** Problem to work on **
Copy exactly, and only, the lines from the line containing "W50Y beside target" through the last line of the records below, both included.

[Data records]
§
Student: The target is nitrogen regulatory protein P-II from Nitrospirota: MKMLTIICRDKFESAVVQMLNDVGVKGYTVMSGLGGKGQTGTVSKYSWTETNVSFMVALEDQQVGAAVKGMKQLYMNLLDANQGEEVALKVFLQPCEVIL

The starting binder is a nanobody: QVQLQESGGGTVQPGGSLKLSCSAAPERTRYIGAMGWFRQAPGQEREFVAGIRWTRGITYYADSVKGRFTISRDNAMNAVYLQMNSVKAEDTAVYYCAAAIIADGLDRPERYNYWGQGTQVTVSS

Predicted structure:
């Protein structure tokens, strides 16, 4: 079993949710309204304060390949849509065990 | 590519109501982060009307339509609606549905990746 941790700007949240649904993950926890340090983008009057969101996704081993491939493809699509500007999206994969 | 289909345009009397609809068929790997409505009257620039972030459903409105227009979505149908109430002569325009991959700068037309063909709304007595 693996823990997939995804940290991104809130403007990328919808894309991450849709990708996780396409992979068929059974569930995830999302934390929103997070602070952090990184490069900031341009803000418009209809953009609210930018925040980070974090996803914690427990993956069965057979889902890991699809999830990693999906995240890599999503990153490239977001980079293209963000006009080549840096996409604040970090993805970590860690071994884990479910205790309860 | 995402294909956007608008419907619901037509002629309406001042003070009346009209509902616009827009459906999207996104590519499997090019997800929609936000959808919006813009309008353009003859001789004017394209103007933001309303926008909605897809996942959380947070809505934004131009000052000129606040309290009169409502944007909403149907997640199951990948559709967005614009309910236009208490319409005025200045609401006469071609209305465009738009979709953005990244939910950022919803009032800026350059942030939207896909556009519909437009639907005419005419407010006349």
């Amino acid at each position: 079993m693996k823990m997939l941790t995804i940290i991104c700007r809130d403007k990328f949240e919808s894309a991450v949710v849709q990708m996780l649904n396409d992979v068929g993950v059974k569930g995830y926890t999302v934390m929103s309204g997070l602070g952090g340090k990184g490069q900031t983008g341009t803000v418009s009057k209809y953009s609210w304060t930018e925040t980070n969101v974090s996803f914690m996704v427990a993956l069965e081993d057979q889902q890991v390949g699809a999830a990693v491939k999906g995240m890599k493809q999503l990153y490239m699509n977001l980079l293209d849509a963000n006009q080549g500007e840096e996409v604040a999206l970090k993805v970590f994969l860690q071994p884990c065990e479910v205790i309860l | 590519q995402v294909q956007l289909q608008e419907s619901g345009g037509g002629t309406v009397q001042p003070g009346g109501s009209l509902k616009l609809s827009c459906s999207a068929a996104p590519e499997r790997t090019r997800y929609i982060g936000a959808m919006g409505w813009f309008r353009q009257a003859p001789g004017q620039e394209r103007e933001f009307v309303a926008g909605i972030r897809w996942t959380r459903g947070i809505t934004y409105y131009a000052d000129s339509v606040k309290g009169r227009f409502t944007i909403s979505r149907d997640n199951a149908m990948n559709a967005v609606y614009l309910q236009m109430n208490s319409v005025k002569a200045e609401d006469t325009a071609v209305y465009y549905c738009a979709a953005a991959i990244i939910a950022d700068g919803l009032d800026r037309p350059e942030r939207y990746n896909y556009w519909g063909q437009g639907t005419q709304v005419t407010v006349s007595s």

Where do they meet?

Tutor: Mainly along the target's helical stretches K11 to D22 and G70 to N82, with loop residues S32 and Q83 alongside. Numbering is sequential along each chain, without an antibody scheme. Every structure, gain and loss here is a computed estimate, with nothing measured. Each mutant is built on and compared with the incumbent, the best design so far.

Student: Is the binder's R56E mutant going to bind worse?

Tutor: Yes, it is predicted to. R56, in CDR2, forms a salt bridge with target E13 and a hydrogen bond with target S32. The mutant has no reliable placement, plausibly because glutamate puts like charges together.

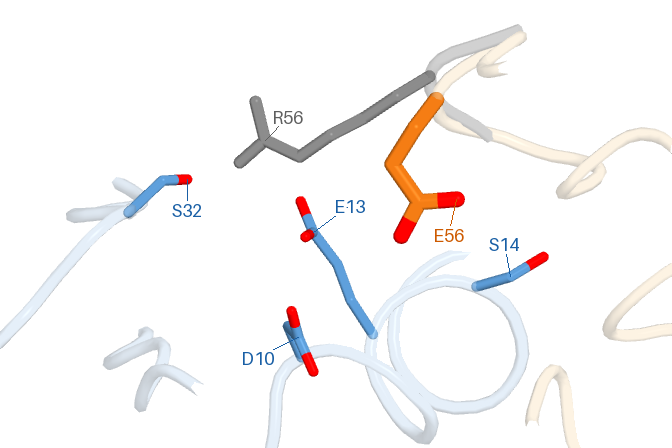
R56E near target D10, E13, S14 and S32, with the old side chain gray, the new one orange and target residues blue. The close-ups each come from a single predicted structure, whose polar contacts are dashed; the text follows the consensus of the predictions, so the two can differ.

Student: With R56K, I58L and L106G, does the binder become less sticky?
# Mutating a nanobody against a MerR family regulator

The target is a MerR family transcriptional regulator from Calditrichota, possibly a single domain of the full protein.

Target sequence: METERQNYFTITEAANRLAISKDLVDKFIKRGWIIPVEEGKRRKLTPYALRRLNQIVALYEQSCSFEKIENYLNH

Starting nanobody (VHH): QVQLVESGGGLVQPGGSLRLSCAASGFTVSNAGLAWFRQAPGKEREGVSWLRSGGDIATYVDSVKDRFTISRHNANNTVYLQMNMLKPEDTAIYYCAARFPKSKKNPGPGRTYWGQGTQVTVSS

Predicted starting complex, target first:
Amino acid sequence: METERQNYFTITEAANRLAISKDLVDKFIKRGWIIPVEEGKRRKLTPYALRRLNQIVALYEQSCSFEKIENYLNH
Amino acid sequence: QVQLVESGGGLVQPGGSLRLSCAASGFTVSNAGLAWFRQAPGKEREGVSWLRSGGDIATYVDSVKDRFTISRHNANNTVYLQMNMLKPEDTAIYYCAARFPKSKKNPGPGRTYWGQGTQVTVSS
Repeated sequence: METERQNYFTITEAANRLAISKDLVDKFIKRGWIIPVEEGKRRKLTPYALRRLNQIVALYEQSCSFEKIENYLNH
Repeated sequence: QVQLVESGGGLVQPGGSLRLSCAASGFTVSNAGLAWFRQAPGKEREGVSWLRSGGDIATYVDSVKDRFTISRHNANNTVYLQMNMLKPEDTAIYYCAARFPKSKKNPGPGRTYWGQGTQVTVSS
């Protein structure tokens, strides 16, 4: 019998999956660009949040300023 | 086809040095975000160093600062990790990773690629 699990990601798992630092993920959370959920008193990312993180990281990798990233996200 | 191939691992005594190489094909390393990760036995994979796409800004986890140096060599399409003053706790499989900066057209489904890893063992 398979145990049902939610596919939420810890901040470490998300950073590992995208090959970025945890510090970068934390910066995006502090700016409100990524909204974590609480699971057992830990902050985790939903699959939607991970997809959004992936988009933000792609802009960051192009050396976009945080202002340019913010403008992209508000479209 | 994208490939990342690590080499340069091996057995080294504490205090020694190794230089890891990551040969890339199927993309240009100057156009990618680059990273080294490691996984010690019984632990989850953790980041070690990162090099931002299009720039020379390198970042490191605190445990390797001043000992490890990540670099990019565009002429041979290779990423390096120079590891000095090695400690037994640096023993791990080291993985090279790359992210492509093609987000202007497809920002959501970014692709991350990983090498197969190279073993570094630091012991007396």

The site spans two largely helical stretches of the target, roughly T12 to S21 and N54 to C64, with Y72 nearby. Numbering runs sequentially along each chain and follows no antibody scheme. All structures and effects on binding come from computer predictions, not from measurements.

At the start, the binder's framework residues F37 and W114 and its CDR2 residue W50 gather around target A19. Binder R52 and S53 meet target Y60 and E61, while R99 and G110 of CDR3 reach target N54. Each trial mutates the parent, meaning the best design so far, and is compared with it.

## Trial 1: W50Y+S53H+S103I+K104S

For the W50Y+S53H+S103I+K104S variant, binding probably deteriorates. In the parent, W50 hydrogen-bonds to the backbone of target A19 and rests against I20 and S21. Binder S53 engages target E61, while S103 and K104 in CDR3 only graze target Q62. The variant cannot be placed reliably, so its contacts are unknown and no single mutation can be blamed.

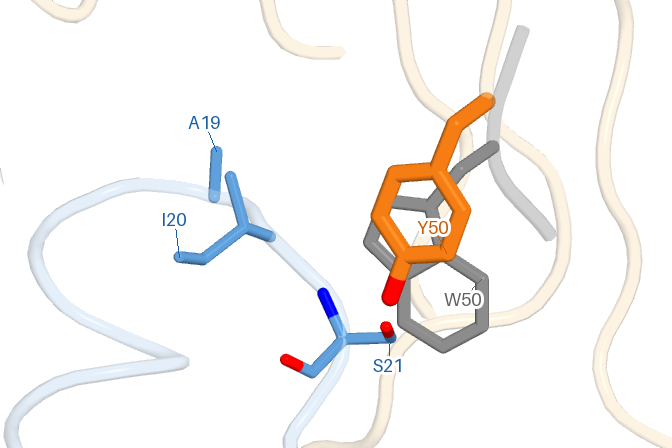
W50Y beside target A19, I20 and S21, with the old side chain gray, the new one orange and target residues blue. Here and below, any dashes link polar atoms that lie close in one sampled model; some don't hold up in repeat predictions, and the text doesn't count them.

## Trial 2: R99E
§
** Output of the exercise **
W50Y beside target A19, I20 and S21, with the old side chain gray, the new one orange and target residues blue. Here and below, any dashes link polar atoms that lie close in one sampled model; some don't hold up in repeat predictions, and the text doesn't count them.

## Trial 2: R99E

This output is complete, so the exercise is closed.